A Novel Technology for Precision Agriculture: Robotic Stem-Stake Coupling System
Abstract
Precision agriculture involves leveraging technology to precisely manage farming practices, optimizing crop yields while minimizing resource inputs and environmental impact. Robotic systems play a pivotal role in precision agriculture by automating various tasks such as planting, monitoring crops, irrigation, and harvesting. Equipped with vision and artificial intelligence, these robots gather data and make real-time adjustments, enabling more efficient and sustainable farming practices. The integration of robotic systems in agriculture enhances productivity, reduces costs, and facilitates more precise resource management, ultimately contributing to food security and environmental sustainability.
Propagation facilities and greenhouses play integral roles in modern agriculture by providing controlled environments where seedlings can be carefully nurtured and cultivated under optimal conditions. Propagation facilities employ specialized methods to ensure the successful germination of large quantities of seedlings each year, numbering in the hundreds of millions. These seedlings are nurtured to a specific level of maturity before being packaged and transported to greenhouses, vertical farms, and hydroponic farms. This process ensures a steady supply of healthy and robust plants for further cultivation and eventual harvest, supporting agricultural production and food supply chains. Once the seedlings are deemed ready for shipment, the main stem of the plant is supported by a wooden stake using clips to prevent damage to the plant during transportation. These clips are also used to support the plant initially and later to force it to grow in the desired direction. Similar clips are used in greenhouses to expedite growth and streamline harvesting, while also supporting the plant’s heavy weight during growth and fruiting. Traditionally, the execution of this task depends on the expertise of trained horticultural workers. The stem-stake coupling (clipping) is a labor-intensive process that entails significant manual efforts, both cognitive and tactile, on a large volume of seedlings in these large propagation facilities. The considerable number of seedlings processed annually and the significant manual manipulation involved in this process highlight the importance and benefits of developing a robotic solution for automated stem-stake coupling of seedlings.
This study presents the robotic stem-stake coupling system as an innovative technology to automate agricultural processes, particularly in the realm of seedling cultivation in propagation facilities. The robotic system is designed to emulate human perception in vision and cognition for identifying the suitable stem-stake coupling points and to replicate human motor skills in the dexterity of manipulation for attaching the clip to the stem at the identified clipping point and coupling the stem to a wooden stake.
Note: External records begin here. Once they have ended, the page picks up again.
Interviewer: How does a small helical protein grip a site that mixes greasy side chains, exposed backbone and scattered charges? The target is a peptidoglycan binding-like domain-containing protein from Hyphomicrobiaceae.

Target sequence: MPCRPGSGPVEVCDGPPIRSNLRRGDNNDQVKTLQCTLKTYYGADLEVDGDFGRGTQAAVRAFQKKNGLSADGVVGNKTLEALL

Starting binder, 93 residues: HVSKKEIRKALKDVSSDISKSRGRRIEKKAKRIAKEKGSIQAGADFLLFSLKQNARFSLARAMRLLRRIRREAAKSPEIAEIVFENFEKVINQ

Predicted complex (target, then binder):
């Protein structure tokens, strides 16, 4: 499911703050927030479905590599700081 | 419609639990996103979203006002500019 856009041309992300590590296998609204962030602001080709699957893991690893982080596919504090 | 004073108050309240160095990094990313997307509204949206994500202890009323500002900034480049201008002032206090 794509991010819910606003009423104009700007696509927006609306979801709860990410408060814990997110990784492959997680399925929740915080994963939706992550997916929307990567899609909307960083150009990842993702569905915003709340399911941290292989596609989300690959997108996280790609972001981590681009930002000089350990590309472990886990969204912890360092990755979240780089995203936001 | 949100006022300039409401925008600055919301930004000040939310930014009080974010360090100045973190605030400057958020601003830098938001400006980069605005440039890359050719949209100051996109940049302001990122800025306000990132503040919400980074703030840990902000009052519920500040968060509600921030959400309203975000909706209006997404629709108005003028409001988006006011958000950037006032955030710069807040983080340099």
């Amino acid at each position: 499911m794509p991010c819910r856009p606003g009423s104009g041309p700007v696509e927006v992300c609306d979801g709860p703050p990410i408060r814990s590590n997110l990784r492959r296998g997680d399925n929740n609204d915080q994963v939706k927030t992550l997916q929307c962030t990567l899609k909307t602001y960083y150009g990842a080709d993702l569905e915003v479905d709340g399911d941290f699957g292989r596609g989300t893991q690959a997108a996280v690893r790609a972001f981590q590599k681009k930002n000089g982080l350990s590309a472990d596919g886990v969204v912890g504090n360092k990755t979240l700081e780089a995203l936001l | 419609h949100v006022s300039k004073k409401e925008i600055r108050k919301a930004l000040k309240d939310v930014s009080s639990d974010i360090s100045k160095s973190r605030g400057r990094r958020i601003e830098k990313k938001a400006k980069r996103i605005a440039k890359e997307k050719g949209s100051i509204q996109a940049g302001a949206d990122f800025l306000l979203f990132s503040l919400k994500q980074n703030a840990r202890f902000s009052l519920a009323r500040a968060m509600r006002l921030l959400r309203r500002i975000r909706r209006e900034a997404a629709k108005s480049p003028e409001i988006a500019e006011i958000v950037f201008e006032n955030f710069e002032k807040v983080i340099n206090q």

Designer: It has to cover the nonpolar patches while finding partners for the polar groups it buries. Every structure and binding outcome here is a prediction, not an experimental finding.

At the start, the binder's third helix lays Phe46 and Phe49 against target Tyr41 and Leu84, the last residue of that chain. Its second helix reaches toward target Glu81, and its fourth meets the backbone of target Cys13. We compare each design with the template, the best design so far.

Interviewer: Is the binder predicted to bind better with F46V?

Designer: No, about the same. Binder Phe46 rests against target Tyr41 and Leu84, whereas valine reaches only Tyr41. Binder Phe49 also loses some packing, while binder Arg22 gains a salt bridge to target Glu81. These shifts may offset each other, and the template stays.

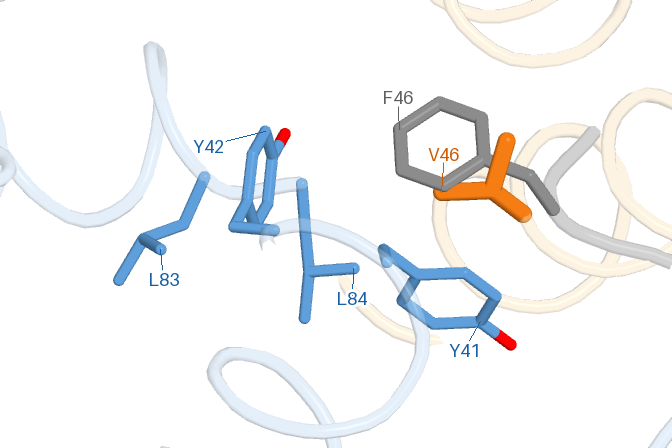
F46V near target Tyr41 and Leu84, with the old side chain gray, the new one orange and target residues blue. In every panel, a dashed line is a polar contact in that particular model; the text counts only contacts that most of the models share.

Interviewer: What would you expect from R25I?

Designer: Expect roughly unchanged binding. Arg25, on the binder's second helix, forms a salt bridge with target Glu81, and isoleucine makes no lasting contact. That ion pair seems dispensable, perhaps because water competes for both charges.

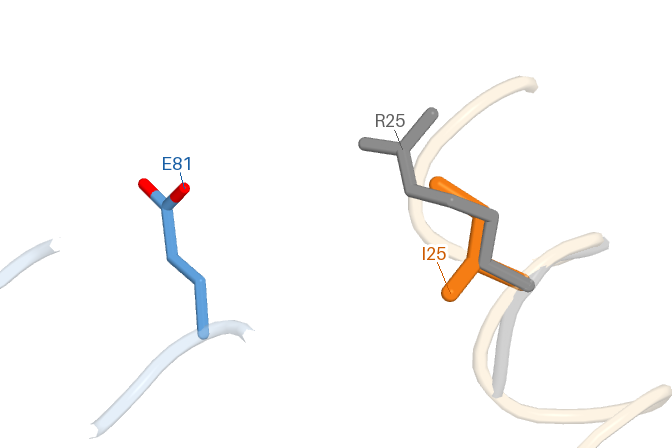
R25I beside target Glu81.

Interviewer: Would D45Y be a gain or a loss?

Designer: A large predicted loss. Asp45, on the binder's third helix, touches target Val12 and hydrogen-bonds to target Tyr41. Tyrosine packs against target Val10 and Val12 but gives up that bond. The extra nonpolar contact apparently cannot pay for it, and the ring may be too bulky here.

The machine vision system relies on image processing and machine learning algorithms to identify the plant, the wooden stake, and ultimately an optimal stem-stake coupling point from captured images. Additionally, it computes the actual 3D spatial coordinates of the recognized point from stereo images. The vision system uses the adaptive feature-based object recognition method using feature descriptors to identify various parts of seedlings and plants. The accurate results from this identification enable other autonomous tasks required in suitable stem-stake coupling point recognition. Real-time point recognition using kernel density estimators and real-time point localization using feature-based soft margin SVM-PCA methods are used for identifying the suitable stem-stake coupling points. A comparison between these two methods and other methods based on deep learning approaches is discussed. The proposed algorithms are evaluated using real-world image data from propagation facilities and greenhouses, and the results are verified by expert farmers. The precise outcomes obtained through these identification methods facilitate the execution of other autonomous functions essential in precision agriculture and horticulture.
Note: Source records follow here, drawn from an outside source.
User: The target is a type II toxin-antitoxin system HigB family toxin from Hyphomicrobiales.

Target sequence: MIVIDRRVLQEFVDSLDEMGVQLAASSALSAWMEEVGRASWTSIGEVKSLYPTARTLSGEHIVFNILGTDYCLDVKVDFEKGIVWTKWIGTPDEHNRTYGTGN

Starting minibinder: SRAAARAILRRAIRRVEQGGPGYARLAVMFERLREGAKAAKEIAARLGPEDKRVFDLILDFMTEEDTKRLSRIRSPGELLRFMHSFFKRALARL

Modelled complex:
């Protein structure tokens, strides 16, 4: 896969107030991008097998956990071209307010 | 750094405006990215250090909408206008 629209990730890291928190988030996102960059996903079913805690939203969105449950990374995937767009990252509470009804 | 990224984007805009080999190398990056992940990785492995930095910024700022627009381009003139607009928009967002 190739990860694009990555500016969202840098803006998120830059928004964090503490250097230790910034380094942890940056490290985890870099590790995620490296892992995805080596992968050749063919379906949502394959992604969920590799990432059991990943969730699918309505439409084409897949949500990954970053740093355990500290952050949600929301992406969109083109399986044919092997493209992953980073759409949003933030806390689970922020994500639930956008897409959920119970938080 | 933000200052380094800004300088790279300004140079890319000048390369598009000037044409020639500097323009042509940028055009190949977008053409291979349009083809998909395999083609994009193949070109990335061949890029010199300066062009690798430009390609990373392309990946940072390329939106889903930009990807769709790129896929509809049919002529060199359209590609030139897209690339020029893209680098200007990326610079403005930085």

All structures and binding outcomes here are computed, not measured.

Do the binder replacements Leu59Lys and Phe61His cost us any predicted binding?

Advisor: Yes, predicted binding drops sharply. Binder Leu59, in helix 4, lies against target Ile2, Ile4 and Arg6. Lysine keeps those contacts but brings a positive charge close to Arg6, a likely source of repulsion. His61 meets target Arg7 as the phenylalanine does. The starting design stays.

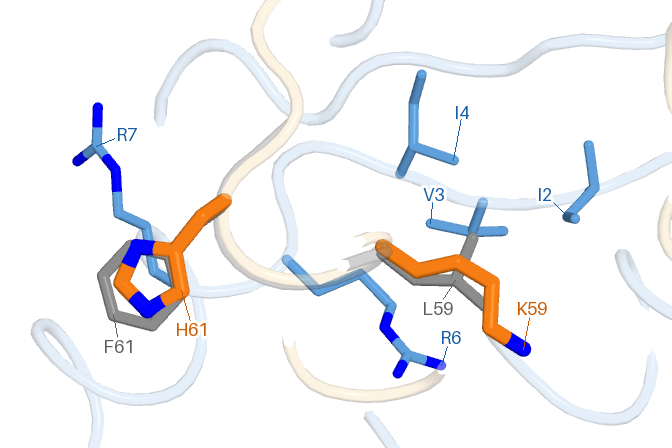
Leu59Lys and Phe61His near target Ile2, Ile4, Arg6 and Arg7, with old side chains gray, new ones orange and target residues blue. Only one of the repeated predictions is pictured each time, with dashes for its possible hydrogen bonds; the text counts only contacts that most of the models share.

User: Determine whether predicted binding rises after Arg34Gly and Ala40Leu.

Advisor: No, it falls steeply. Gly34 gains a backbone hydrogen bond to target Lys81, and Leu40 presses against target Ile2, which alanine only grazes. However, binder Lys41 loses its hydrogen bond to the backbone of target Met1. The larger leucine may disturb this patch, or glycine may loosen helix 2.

The mechatronics unit consists of a gantry system with one or multiple robotic arms, each carrying the automatic stem-stake coupling device. The design and structure of the robotic system, along with the architecture of the developed software, adhere to object-oriented principles. This design approach facilitates the expansion of the system by incorporating additional gantries and robotic arms without requiring alterations to the software or gantry configuration. These robotic arms feature an automatic stem-stake coupling device, which makes clips as it is being affixed it the stem and stake. The device makes the clip from metallic wire by shaping the wire into a circular clip. To achieve this, an impedance control method regulates the torque and speed of the motor precisely to form the wire into a desired shape. The entire process is governed automatically, yet it also offers the capability for manual control through human input.